The Raspi4 we already had was driving our private NextCloud. The initial intention here was to have a low-power, cloud-based backup of the pictures taken by my wife’s phone and mine but with everything under my control. Probably also to not have to pay a king’s ransom for a nitpicking thrifty amount of picture storage space in the web.

All was fine until the point where it turned out that the RPi4-based Nextcloud seemed to be a bit low on horsepower for coping with the WAF in the scenario where “someone” wanted to scroll though the gallery of the past years’ pictures backed-up.
Yes I have the preview generator plugin for Nextcloud but that didn’t help. 🙂

Also, there was a second RPi (a 3B) running TVHeadend serving Satellite TV to the bedroom Kodi and acting as a Samba server for serving Music and Movies across the flat. The idea was to aggregate all that into a single machine to replace 2 “underpowered” devices and get a new bedroom RPi4. Plus a spare 3B for tinkering.

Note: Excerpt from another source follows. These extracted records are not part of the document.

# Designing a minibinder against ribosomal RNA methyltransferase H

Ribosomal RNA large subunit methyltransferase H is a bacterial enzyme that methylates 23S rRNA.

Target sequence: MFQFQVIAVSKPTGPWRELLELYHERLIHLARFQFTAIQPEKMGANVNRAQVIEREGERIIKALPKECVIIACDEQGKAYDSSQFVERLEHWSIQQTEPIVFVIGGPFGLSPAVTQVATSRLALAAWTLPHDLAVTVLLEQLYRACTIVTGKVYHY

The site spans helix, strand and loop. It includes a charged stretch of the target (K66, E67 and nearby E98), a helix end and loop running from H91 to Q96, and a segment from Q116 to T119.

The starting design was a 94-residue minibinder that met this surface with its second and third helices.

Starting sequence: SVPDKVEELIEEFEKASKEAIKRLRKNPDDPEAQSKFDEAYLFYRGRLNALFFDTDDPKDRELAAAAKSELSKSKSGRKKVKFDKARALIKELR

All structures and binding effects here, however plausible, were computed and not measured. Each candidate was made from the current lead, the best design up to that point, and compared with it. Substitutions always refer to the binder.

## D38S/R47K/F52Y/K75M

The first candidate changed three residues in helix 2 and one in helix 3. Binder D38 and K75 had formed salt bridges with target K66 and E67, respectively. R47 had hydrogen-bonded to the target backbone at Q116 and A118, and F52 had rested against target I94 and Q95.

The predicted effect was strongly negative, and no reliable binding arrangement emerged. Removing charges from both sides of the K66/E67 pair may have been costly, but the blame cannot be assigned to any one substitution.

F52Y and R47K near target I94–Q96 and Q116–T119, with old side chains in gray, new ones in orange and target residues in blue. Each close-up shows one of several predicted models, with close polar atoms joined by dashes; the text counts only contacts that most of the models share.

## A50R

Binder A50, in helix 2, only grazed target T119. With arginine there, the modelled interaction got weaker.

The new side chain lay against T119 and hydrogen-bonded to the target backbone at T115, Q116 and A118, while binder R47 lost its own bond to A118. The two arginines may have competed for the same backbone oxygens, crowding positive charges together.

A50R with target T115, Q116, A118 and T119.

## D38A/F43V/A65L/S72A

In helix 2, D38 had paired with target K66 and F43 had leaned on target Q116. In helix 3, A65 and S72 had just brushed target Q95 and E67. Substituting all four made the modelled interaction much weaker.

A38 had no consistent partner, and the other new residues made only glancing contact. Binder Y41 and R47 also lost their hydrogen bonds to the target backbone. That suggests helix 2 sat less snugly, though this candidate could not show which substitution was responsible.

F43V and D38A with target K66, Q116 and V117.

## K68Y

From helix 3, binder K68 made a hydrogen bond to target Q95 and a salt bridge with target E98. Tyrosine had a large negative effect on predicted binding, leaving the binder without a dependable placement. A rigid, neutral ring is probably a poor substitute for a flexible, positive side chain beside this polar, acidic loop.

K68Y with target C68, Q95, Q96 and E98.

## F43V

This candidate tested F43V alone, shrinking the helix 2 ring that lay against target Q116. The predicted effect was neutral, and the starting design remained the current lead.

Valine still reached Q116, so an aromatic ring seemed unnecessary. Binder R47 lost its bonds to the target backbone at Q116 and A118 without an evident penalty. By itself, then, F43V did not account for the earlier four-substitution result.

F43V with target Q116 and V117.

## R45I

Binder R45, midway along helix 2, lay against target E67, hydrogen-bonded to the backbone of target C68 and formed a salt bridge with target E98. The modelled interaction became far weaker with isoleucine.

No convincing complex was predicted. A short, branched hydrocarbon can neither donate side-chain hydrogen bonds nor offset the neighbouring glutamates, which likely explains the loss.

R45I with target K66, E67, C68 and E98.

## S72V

About self-hosting NextCloud

Before you get the false impression of me being an impressive, kick-ass, rockstar Linux server administrator: I’m not. I remember to once have gone through the hell of setting up NextCloud on a LAMP stack on a SELinux Fedora server. Been there, done that – will never ever want to go back to that. What I want to say by this is:

Over the past years, I enjoyed NextCloud-AIO although I had no clue about Docker in the beginning (…and still don’t really have). That made me look for similar approaches and finally stumble across Snappy NextCloud. I like that “nobrainer-approach” they come up with. These guys do a pretty good job and their work saves you an incredible amount of hassle.

So if you ever thought about self-hosting your own private cloud but were afraid of the efforts and skills involved, I strongly recommend you give either “one-in-all” approaches above a try.